* _What you will do_: In the copy of these records, include no pictures and change nothing else.
%%
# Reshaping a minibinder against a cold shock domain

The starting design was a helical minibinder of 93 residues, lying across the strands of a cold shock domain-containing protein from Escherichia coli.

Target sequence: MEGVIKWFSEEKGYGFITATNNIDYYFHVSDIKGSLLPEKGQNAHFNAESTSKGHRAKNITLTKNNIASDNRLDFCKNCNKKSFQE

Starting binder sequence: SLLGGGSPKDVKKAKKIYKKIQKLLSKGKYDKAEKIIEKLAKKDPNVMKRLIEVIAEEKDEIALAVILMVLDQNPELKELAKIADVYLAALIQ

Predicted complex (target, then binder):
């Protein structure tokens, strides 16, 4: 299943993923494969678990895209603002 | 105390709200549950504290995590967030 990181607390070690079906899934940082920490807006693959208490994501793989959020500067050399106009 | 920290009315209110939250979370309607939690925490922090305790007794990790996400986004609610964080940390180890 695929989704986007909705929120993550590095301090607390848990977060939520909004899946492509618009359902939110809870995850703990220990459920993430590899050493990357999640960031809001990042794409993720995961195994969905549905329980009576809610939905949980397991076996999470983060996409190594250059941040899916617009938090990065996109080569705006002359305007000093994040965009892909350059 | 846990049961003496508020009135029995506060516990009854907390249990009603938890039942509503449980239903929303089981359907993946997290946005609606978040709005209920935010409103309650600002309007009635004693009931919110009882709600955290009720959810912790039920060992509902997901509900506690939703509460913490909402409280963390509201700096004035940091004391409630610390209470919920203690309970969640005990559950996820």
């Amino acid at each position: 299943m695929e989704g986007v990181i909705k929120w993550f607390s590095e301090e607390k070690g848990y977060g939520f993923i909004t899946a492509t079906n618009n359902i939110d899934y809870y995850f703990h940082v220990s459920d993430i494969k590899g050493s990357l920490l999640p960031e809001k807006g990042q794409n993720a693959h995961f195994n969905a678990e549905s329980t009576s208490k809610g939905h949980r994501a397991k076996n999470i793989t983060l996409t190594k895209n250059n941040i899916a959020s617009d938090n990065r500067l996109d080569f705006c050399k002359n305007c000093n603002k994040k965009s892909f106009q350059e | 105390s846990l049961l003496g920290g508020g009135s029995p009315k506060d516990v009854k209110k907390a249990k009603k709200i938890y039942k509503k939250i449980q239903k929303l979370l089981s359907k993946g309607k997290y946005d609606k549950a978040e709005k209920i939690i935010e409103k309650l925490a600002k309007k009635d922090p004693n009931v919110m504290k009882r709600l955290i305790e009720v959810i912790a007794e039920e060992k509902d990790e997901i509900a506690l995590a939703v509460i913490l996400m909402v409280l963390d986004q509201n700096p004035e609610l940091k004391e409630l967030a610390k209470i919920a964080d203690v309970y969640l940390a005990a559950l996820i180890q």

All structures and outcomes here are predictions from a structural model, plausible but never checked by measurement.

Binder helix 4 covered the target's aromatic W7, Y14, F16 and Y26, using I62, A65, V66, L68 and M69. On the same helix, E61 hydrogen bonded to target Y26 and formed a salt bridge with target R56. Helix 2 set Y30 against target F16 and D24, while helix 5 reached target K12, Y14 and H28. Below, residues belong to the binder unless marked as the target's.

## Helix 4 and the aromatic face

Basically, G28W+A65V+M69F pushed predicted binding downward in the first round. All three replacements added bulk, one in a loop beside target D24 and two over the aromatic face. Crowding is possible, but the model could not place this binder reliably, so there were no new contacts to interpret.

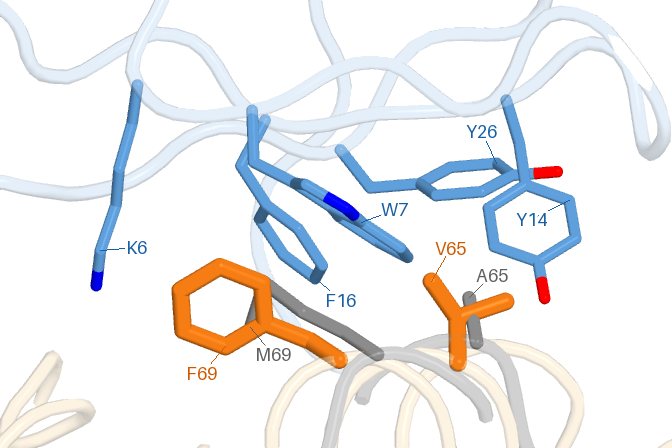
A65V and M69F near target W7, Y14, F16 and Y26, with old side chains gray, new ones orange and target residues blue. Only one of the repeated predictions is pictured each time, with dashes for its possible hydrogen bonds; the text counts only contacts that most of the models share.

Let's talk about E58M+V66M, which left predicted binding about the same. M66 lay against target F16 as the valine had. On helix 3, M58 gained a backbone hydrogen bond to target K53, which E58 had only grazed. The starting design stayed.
%%
* _Written answer_:
# Reshaping a minibinder against a cold shock domain

The starting design was a helical minibinder of 93 residues, lying across the strands of a cold shock domain-containing protein from Escherichia coli.

Target sequence: MEGVIKWFSEEKGYGFITATNNIDYYFHVSDIKGSLLPEKGQNAHFNAESTSKGHRAKNITLTKNNIASDNRLDFCKNCNKKSFQE

Starting binder sequence: SLLGGGSPKDVKKAKKIYKKIQKLLSKGKYDKAEKIIEKLAKKDPNVMKRLIEVIAEEKDEIALAVILMVLDQNPELKELAKIADVYLAALIQ

Predicted complex (target, then binder):
């Protein structure tokens, strides 16, 4: 299943993923494969678990895209603002 | 105390709200549950504290995590967030 990181607390070690079906899934940082920490807006693959208490994501793989959020500067050399106009 | 920290009315209110939250979370309607939690925490922090305790007794990790996400986004609610964080940390180890 695929989704986007909705929120993550590095301090607390848990977060939520909004899946492509618009359902939110809870995850703990220990459920993430590899050493990357999640960031809001990042794409993720995961195994969905549905329980009576809610939905949980397991076996999470983060996409190594250059941040899916617009938090990065996109080569705006002359305007000093994040965009892909350059 | 846990049961003496508020009135029995506060516990009854907390249990009603938890039942509503449980239903929303089981359907993946997290946005609606978040709005209920935010409103309650600002309007009635004693009931919110009882709600955290009720959810912790039920060992509902997901509900506690939703509460913490909402409280963390509201700096004035940091004391409630610390209470919920203690309970969640005990559950996820």
């Amino acid at each position: 299943m695929e989704g986007v990181i909705k929120w993550f607390s590095e301090e607390k070690g848990y977060g939520f993923i909004t899946a492509t079906n618009n359902i939110d899934y809870y995850f703990h940082v220990s459920d993430i494969k590899g050493s990357l920490l999640p960031e809001k807006g990042q794409n993720a693959h995961f195994n969905a678990e549905s329980t009576s208490k809610g939905h949980r994501a397991k076996n999470i793989t983060l996409t190594k895209n250059n941040i899916a959020s617009d938090n990065r500067l996109d080569f705006c050399k002359n305007c000093n603002k994040k965009s892909f106009q350059e | 105390s846990l049961l003496g920290g508020g009135s029995p009315k506060d516990v009854k209110k907390a249990k009603k709200i938890y039942k509503k939250i449980q239903k929303l979370l089981s359907k993946g309607k997290y946005d609606k549950a978040e709005k209920i939690i935010e409103k309650l925490a600002k309007k009635d922090p004693n009931v919110m504290k009882r709600l955290i305790e009720v959810i912790a007794e039920e060992k509902d990790e997901i509900a506690l995590a939703v509460i913490l996400m909402v409280l963390d986004q509201n700096p004035e609610l940091k004391e409630l967030a610390k209470i919920a964080d203690v309970y969640l940390a005990a559950l996820i180890q």

All structures and outcomes here are predictions from a structural model, plausible but never checked by measurement.

Binder helix 4 covered the target's aromatic W7, Y14, F16 and Y26, using I62, A65, V66, L68 and M69. On the same helix, E61 hydrogen bonded to target Y26 and formed a salt bridge with target R56. Helix 2 set Y30 against target F16 and D24, while helix 5 reached target K12, Y14 and H28. Below, residues belong to the binder unless marked as the target's.

## Helix 4 and the aromatic face

Basically, G28W+A65V+M69F pushed predicted binding downward in the first round. All three replacements added bulk, one in a loop beside target D24 and two over the aromatic face. Crowding is possible, but the model could not place this binder reliably, so there were no new contacts to interpret.

A65V and M69F near target W7, Y14, F16 and Y26, with old side chains gray, new ones orange and target residues blue. Only one of the repeated predictions is pictured each time, with dashes for its possible hydrogen bonds; the text counts only contacts that most of the models share.

Let's talk about E58M+V66M, which left predicted binding about the same. M66 lay against target F16 as the valine had. On helix 3, M58 gained a backbone hydrogen bond to target K53, which E58 had only grazed. The starting design stayed.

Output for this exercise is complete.